In 1972, a Brussels-based NGO called the Union of International Associations put together The Encyclopaedia of World Problems and Human Potential. The project intended to catalog both the pains and the solutions to human existence. Nude Group Therapy —think of sauna time in Finland— was one such mean to alleviate interpersonal grievances and decrease the sense of isolation.

That entry, which states that “nudity strips the individual of his ego pretensions and sometimes, of his ego defences” is both the title and the basis of a new solo exhibition from American artist Mark Hagen at the Almine Rech Gallery in Brussels.

Stripping the ego’s defences is a key part of his proposal. 2018 is gearing itself up to deal with the Pandora-unboxing of the Weinstein Effect —and #BalanceTonPorc et al— brought by 2017. Hagen was surprised by the therapy’s possible capacity as a tool against toxic masculinity, providing the potential for human beings to see each other in a non-sexualised, non-judgmental manner —and kept looking in the encyclopaedia for entries that spoke to him.

One such case is the force of women like Eileen Gray and Gertrude Stein, who helped shaped Parisian modernist mores and attitudes in the interwar period —including an increased freedom in expressing sexuality. To them, both lesbians, Hagen dedicates the Homage to Sapphic Modernity, a sculpture that brings together the material halo of Gray’s brick screen and the —oddly similar shape— of Apple’s early 2000s titanium laptops.

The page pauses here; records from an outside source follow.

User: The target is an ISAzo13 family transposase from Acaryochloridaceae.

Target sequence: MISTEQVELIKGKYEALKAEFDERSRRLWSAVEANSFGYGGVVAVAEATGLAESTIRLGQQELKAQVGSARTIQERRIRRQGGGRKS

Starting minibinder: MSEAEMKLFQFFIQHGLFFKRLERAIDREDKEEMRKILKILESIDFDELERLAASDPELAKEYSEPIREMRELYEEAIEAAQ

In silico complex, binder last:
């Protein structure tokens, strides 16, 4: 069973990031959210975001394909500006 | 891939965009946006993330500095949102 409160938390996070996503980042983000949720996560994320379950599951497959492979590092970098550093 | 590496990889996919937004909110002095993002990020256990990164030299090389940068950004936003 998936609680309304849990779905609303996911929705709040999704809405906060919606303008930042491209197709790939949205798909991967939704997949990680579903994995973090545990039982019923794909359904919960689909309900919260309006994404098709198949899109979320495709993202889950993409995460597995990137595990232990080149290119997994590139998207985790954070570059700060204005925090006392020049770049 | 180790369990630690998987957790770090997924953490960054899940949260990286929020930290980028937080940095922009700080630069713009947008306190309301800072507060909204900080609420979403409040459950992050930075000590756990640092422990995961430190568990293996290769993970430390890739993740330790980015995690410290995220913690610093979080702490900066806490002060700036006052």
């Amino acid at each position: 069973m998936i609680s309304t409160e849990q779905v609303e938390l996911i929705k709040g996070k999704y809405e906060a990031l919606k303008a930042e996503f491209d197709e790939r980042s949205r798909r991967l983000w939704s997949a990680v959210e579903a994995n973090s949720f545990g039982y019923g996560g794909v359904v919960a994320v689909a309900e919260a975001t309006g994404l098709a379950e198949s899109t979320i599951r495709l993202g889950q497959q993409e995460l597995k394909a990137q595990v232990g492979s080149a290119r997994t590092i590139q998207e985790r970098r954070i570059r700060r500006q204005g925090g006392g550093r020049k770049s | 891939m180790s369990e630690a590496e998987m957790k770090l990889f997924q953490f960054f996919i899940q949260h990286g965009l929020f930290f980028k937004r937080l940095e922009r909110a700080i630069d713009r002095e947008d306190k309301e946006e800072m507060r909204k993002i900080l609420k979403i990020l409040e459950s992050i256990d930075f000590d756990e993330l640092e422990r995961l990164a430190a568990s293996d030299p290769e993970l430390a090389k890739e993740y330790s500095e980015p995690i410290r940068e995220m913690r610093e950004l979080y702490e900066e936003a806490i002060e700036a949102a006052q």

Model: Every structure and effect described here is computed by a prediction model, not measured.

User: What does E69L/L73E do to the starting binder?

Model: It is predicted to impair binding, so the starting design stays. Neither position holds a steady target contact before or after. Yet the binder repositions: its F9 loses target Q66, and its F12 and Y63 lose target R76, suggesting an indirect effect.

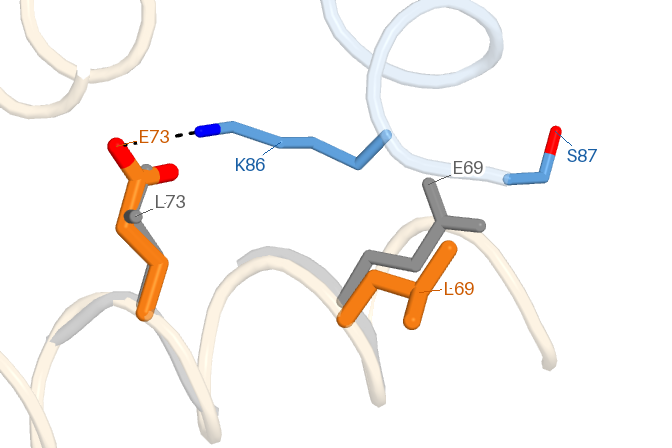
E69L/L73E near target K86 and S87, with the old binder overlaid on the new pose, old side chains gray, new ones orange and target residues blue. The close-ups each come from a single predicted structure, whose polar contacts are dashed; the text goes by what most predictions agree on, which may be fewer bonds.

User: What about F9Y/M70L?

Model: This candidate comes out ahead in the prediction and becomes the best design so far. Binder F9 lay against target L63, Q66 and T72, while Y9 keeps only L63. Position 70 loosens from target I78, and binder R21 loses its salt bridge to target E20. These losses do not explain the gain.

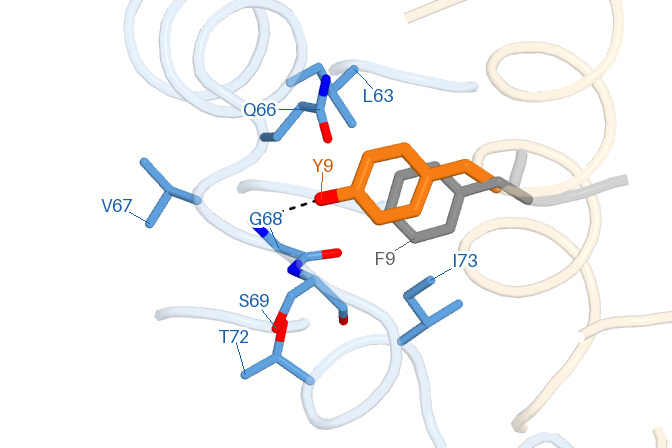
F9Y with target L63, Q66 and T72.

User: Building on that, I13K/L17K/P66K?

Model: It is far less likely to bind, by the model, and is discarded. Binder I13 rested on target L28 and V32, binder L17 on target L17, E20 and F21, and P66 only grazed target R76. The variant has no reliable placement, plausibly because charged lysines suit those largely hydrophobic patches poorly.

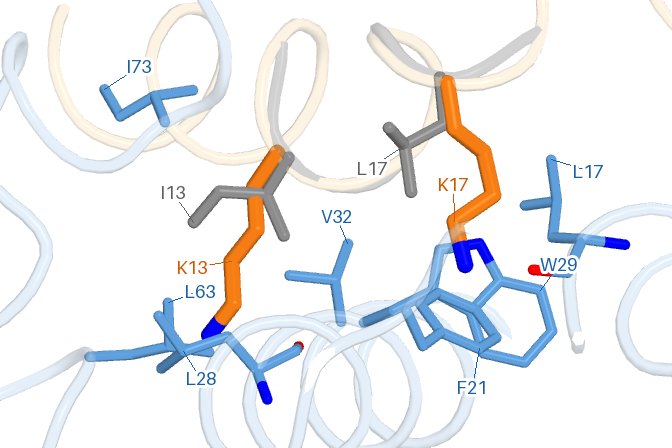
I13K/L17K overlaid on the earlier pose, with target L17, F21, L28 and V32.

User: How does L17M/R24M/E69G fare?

This piece displays one of Hagen’s signature methods: using varying intensities of electrical currents to turn Diet Coke and Crystal Pepsi into a surprisingly vast array of colours. And yet this palette is made to test human perception —the colours we eventually see, as the artist explains, are a result of our cultural, linguistic and physiological predispositions.

Another Hagen method, painting through burlap, can be seen in a set of relief paintings that use paper folding, silicone moulds and matte moulding paste to create its surfaces. The result is a group of works where Hagen willingly interrupts the perfection of the supposedly final moulded object by adding new creases. Just like society, which benefits from radical and unexpected disruptions —such as group nude therapy— to move forward.